_Goal of the exercise_:
Repeat exactly, and only, the lines from the one holding "Heavy-chain V31G/P33E overlaid" through the last line of the records below.

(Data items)
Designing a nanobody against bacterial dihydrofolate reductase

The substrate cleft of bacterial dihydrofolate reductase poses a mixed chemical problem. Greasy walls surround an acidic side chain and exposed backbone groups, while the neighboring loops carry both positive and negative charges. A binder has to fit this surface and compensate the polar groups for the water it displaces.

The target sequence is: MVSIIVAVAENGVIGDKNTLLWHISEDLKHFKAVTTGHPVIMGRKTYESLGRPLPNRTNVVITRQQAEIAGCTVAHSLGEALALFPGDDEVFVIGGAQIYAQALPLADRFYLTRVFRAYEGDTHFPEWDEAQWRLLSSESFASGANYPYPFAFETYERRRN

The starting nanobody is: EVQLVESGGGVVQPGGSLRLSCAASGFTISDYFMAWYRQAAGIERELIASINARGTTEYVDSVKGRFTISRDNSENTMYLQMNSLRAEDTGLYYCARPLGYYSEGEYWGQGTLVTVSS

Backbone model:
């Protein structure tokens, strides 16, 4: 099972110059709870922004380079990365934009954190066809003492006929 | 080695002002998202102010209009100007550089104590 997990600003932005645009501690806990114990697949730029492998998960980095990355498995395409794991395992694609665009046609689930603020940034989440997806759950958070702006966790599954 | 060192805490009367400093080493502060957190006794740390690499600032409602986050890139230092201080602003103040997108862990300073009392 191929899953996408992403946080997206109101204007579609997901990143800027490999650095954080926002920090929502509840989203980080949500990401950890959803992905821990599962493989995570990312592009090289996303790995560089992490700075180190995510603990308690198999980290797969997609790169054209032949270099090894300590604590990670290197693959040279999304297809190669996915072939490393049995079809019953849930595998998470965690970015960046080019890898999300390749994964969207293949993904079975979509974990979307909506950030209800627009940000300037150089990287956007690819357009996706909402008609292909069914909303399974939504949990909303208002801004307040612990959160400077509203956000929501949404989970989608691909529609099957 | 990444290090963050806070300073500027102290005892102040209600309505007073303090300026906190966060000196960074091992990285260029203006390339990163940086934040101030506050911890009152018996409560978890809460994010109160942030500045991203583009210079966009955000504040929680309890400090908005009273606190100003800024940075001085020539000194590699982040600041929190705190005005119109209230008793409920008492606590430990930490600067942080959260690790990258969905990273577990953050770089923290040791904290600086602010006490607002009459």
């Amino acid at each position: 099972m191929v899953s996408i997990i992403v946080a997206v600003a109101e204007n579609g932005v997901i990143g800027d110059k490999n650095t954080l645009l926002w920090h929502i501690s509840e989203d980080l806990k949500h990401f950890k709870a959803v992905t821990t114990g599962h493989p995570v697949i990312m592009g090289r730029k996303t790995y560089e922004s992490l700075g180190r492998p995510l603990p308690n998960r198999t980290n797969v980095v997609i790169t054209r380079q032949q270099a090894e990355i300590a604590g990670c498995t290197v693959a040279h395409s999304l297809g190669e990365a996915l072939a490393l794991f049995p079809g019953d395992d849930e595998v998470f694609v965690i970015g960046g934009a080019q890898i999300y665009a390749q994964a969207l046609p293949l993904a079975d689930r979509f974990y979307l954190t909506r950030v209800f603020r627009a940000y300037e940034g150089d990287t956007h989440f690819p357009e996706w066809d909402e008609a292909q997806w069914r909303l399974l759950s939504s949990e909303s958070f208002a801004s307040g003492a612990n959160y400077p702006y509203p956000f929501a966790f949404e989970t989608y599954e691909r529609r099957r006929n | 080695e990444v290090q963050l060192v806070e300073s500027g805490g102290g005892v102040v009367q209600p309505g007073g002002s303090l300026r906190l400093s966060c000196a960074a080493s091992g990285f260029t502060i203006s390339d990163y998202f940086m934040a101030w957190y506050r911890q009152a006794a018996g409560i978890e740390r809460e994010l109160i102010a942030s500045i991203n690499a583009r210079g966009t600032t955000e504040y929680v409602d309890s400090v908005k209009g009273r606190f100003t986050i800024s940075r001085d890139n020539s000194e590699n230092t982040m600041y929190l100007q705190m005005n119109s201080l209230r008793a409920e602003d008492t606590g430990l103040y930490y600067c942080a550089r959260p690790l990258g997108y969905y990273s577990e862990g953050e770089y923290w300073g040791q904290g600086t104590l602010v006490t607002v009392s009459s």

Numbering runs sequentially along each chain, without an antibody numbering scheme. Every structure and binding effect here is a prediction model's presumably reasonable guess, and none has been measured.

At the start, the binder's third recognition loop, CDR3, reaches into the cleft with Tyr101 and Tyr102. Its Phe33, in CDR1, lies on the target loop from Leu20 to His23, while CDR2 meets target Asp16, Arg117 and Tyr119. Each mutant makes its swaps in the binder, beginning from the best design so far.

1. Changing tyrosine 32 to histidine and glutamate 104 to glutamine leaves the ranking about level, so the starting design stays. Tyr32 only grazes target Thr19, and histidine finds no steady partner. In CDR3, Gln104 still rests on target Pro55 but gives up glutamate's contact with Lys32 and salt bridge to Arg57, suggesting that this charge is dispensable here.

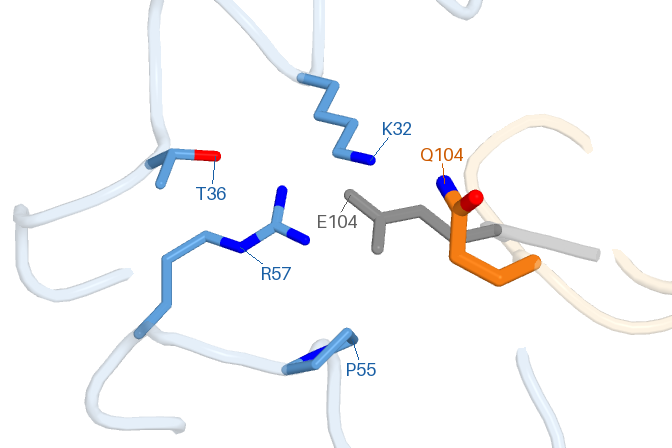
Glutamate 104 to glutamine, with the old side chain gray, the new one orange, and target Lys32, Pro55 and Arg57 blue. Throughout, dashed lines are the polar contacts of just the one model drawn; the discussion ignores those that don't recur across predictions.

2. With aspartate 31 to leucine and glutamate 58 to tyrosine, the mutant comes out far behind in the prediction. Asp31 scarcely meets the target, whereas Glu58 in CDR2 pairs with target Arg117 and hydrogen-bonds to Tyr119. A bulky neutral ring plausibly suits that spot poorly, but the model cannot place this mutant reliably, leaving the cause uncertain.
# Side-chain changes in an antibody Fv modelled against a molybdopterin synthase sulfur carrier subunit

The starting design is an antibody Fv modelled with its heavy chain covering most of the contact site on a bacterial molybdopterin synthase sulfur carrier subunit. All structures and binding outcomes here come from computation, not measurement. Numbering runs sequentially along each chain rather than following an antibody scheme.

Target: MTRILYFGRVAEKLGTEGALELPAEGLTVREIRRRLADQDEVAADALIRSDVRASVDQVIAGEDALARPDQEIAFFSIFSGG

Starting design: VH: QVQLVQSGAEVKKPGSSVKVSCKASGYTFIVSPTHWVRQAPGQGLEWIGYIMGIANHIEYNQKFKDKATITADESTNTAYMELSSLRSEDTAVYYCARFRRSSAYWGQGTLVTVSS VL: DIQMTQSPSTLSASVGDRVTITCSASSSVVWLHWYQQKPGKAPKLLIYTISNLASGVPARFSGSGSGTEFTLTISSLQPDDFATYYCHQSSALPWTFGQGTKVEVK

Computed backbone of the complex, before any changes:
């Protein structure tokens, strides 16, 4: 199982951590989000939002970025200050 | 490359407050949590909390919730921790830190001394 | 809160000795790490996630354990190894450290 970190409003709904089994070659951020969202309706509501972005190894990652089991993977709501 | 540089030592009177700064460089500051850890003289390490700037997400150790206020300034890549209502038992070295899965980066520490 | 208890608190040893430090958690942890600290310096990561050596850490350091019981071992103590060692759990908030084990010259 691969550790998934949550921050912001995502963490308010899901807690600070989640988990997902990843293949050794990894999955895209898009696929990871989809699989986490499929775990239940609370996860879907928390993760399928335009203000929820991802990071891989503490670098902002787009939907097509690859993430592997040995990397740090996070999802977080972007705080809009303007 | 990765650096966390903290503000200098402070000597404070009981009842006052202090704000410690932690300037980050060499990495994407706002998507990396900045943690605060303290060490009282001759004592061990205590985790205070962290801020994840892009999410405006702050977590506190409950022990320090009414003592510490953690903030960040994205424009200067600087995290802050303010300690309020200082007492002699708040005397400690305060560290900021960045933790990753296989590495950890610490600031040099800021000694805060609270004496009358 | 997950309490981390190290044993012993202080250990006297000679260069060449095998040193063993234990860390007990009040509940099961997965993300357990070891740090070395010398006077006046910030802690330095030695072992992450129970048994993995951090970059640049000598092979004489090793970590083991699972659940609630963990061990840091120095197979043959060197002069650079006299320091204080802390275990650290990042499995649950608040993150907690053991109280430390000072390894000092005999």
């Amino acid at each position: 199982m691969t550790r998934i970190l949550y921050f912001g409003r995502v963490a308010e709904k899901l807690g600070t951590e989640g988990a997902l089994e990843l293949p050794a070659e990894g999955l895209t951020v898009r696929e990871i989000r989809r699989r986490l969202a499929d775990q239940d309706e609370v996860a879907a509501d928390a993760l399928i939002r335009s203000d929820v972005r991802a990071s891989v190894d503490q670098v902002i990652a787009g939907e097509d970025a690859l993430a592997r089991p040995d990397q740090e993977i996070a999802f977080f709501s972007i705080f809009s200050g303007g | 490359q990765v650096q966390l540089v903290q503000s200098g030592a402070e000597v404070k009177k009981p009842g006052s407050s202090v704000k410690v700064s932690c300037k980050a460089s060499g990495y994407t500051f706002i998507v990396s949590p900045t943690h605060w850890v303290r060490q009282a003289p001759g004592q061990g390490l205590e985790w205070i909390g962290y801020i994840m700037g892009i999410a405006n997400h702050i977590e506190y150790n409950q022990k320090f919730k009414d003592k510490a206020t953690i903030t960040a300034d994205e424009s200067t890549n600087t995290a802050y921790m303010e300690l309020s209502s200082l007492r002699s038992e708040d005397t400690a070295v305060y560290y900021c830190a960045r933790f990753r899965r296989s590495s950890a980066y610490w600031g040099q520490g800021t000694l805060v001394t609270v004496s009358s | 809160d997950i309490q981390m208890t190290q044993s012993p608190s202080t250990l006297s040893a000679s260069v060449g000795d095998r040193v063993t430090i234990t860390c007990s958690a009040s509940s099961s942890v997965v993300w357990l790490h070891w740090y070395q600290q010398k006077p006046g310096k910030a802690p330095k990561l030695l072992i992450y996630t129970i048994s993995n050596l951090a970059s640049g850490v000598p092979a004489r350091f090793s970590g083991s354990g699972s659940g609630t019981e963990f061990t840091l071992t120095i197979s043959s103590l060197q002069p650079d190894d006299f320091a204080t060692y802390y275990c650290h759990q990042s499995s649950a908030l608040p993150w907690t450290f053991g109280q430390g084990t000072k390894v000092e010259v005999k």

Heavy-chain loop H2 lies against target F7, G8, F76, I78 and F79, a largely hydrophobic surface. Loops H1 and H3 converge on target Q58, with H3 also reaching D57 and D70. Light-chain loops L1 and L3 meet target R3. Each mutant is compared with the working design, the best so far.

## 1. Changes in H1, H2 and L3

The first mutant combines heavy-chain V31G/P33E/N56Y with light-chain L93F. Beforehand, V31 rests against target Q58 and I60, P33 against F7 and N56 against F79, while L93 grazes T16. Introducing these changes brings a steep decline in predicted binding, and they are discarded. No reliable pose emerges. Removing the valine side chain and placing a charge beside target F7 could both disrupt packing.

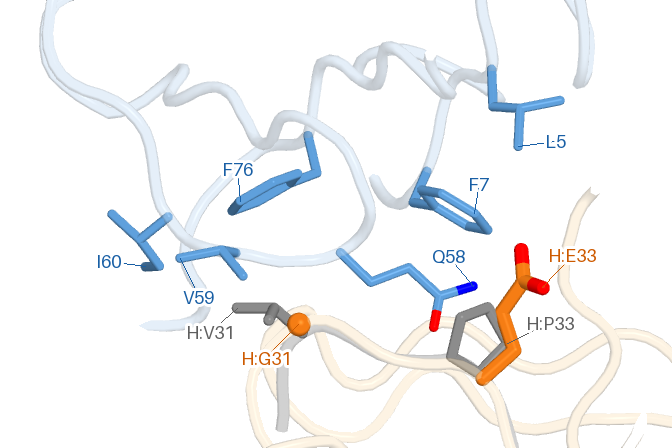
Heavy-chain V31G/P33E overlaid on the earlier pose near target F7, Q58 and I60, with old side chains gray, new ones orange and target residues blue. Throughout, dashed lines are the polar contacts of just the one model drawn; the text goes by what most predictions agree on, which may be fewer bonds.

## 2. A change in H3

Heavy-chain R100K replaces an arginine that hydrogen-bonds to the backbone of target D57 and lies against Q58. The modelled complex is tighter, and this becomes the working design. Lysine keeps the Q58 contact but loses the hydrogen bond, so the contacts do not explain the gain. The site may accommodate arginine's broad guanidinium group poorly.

_Answer section_:
Heavy-chain V31G/P33E overlaid on the earlier pose near target F7, Q58 and I60, with old side chains gray, new ones orange and target residues blue. Throughout, dashed lines are the polar contacts of just the one model drawn; the text goes by what most predictions agree on, which may be fewer bonds.

## 2. A change in H3

Heavy-chain R100K replaces an arginine that hydrogen-bonds to the backbone of target D57 and lies against Q58. The modelled complex is tighter, and this becomes the working design. Lysine keeps the Q58 contact but loses the hydrogen bond, so the contacts do not explain the gain. The site may accommodate arginine's broad guanidinium group poorly.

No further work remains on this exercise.